Offshore Oil Revives Old Border Disputes Between Ghana And Ivory Coast

Written by Andrew Friedman

While it would be easy for casual observers to think of maritime law as an outdated fiefdom of scholars whose relevance has long since fallen off along with wooden armadas, island discoveries and cannon fire, the field has experienced a popular resurgence over the last few years.

Why, is maritime law all of a sudden extremely relevant to politicians and those conducting international business? Offshore oil.

As we profiled here on AFKInsider, at the end of August, Somalia took its grievances with Kenya over maritime borders and control of a large area of the Indian Ocean that is potentially laden with oil to the International Court of Justice.

Similar grievances on the other side of the continent in the Gulf of Guinea have recently boiled over into a request for arbitration under the United Nations Convention on the Law of the Sea by Ghana against the Ivory Coast.

This is not a new dispute.

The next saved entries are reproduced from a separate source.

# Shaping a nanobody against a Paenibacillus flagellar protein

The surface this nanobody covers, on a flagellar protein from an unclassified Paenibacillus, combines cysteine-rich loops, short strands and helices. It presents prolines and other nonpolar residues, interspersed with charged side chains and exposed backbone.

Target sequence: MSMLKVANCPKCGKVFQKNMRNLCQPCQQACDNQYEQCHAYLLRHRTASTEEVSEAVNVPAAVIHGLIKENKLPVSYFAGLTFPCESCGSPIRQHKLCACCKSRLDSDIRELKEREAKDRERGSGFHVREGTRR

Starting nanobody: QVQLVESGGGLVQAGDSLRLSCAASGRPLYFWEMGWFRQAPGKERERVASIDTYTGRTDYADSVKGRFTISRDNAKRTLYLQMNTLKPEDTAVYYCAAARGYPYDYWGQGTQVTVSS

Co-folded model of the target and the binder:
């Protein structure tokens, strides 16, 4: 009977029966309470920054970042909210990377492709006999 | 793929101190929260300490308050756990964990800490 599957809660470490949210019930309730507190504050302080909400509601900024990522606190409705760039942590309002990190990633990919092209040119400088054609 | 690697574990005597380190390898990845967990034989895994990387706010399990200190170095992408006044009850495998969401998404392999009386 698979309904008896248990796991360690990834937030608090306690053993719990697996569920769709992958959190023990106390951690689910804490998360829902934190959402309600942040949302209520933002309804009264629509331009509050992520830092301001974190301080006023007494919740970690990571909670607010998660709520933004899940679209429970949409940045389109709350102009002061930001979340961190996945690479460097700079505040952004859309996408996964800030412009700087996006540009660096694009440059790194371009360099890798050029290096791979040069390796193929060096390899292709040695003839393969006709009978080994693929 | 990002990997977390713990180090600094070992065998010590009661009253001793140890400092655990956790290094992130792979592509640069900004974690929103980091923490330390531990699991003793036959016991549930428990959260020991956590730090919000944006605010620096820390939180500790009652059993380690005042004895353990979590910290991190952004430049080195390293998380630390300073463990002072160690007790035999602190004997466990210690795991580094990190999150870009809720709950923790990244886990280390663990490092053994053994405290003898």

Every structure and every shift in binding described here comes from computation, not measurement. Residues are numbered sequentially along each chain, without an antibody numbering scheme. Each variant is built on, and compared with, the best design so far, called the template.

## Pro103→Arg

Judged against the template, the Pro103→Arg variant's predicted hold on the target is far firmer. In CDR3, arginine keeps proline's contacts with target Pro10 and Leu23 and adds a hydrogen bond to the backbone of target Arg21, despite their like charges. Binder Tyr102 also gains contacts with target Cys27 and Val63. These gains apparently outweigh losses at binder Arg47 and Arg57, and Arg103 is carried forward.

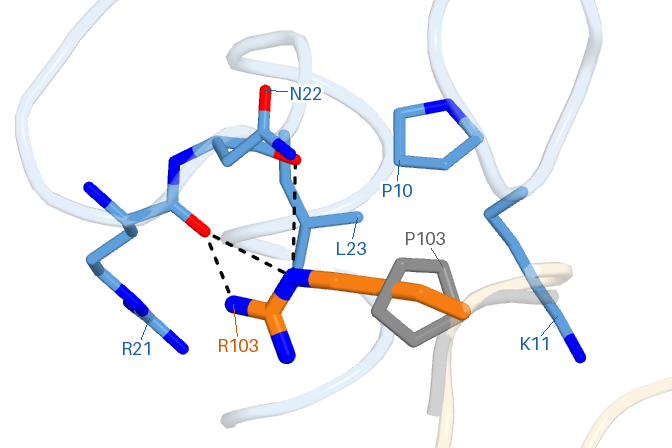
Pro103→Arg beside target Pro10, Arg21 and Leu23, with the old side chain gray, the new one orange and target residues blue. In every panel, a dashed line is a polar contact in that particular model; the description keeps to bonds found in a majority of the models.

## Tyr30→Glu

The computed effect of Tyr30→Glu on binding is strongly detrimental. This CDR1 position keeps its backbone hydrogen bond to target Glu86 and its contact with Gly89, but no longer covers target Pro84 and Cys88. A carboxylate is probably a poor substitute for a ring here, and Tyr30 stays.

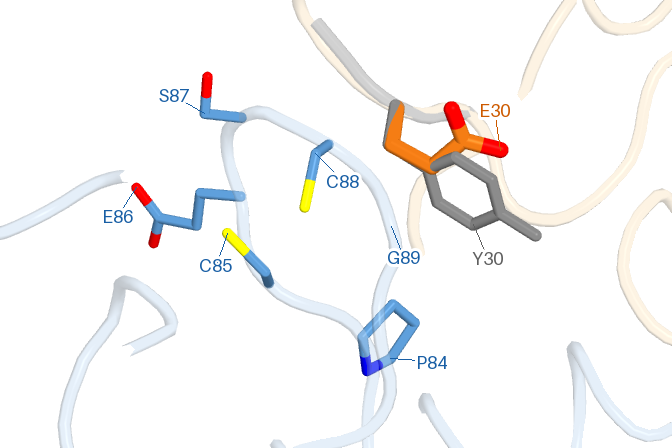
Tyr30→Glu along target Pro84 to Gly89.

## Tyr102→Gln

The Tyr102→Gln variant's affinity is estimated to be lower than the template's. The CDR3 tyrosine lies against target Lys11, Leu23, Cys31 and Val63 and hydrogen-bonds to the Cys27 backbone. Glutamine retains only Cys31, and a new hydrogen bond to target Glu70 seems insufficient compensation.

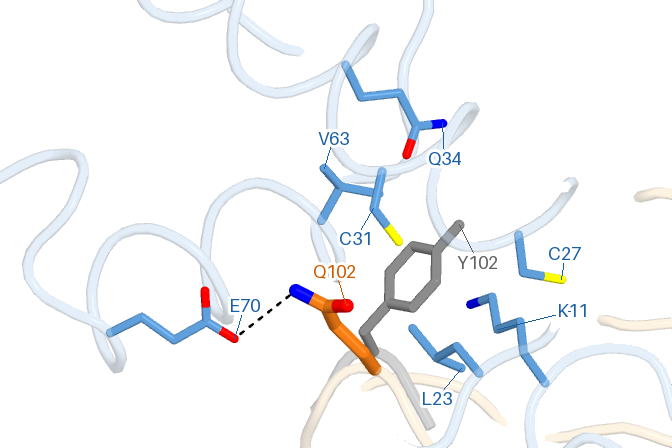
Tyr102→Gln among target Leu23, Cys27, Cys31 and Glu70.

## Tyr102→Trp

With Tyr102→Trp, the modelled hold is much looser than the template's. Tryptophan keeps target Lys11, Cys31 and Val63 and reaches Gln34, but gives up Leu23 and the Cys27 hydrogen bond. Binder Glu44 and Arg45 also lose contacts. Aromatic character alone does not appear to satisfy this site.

Talks between the two states over the borders go back to at least 2010 and according to Reuters, in 2013, the reverse was true, with Ivory Coast complained of Ghana encroaching on its maritime territory in the Gulf of Guinea.

After this complaint, the two countries agreed to establish a trans-border committee to determine boundaries while still maintaining friendly relations between neighbors. Ghana’s request for arbitration comes after ten bilateral meetings failed to reach a mutually agreeable solution.

The Ivory Coast is required to respond to Ghana’s allegations by the Convention, which has been signed and ratified by both parties.

According to the rules for arbitration, “Absence of a party or failure of a party to defend its case shall not constitute a bar to the proceedings.”

Thus, if Ivory Coast opts against defending its claims, the arbitral panel can move on without it or, as was the case in a recent Chinese arbitration under the convention, a representative can be appointed without its consent.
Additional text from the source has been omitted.